世蘭遙望著安姐兒那張與自己極為相似的眉眼,還有那神采飛揚的笑容,不由得心中微動。
這是她期盼多年才終於等來的寶貝女兒,是她視若性命、甚至逾於性命的存在。
從她降生那刻起,她便發誓要將這世間最好的一切都捧到女兒面前,也會傾盡畢生之力,為女兒遮風擋雨,護她一世周全。

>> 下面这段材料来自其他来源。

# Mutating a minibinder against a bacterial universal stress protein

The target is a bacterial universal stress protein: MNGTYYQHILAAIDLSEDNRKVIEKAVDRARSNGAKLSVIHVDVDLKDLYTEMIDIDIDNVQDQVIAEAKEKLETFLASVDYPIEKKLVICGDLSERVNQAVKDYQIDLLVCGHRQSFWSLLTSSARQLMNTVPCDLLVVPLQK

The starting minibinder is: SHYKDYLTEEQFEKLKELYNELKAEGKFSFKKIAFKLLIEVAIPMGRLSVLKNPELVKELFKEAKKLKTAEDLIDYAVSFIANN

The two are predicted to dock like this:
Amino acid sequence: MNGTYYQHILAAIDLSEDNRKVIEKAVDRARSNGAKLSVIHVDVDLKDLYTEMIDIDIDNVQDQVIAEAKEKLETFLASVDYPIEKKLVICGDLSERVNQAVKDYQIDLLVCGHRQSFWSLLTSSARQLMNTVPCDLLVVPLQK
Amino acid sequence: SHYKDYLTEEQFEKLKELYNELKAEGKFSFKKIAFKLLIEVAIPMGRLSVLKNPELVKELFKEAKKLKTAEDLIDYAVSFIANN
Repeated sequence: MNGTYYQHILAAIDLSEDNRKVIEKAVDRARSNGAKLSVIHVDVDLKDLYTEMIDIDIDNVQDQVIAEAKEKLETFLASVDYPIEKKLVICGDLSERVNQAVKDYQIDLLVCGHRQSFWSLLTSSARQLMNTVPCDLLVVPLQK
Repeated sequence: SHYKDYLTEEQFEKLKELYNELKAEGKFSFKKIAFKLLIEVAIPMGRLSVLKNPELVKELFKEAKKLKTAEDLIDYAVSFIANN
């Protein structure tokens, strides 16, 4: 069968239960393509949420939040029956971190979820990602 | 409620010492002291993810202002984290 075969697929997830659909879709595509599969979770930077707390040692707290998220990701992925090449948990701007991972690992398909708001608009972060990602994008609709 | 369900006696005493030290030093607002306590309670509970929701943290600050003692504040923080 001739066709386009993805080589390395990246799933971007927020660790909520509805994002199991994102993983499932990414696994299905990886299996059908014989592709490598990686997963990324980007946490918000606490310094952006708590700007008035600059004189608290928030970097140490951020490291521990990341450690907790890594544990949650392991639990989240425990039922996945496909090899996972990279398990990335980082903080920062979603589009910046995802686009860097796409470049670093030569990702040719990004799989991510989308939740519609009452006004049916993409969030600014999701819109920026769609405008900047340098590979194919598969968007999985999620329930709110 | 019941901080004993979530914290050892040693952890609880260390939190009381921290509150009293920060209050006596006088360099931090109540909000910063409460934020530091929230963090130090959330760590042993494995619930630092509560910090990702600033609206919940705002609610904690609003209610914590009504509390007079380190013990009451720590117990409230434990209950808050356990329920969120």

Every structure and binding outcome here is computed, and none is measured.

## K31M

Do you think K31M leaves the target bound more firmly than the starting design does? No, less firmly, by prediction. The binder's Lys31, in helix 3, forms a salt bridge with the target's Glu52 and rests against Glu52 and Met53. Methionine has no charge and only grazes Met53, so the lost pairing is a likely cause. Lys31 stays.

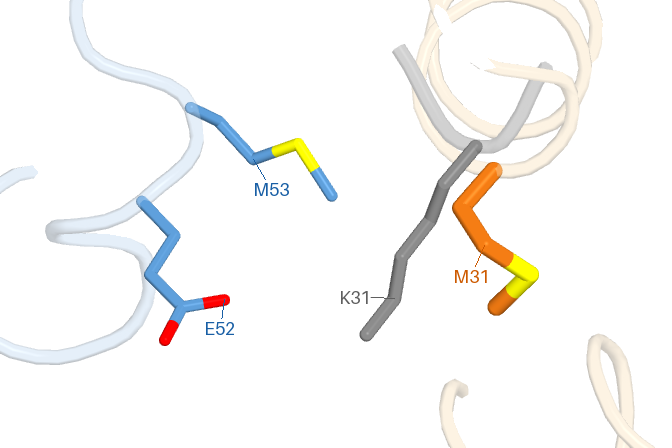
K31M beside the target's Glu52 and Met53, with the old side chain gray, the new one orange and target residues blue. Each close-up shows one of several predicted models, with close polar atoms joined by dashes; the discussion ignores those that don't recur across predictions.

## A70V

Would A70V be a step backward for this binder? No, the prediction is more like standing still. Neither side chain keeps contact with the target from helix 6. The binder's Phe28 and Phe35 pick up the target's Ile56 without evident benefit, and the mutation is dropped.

可活過一世的記憶,又時刻提醒著她:僅僅寵愛,僅僅是相護,是遠遠不夠的。
孩子終究有自己的路要走。
世事難料,人心易變,便是父母竭盡全力,也不可能為孩子鋪設一條永遠無風無浪、平坦無憂的道路。
昔年她在年家,何嘗不是集萬千寵愛於一身,可最終呢?
她下意識地回頭,認真地看了眼身邊的海氏。
聽說這位海大娘子,雖是庶女出身,但在孃家時亦是備受疼愛,否則海家不會時至今日仍做她堅實的後盾。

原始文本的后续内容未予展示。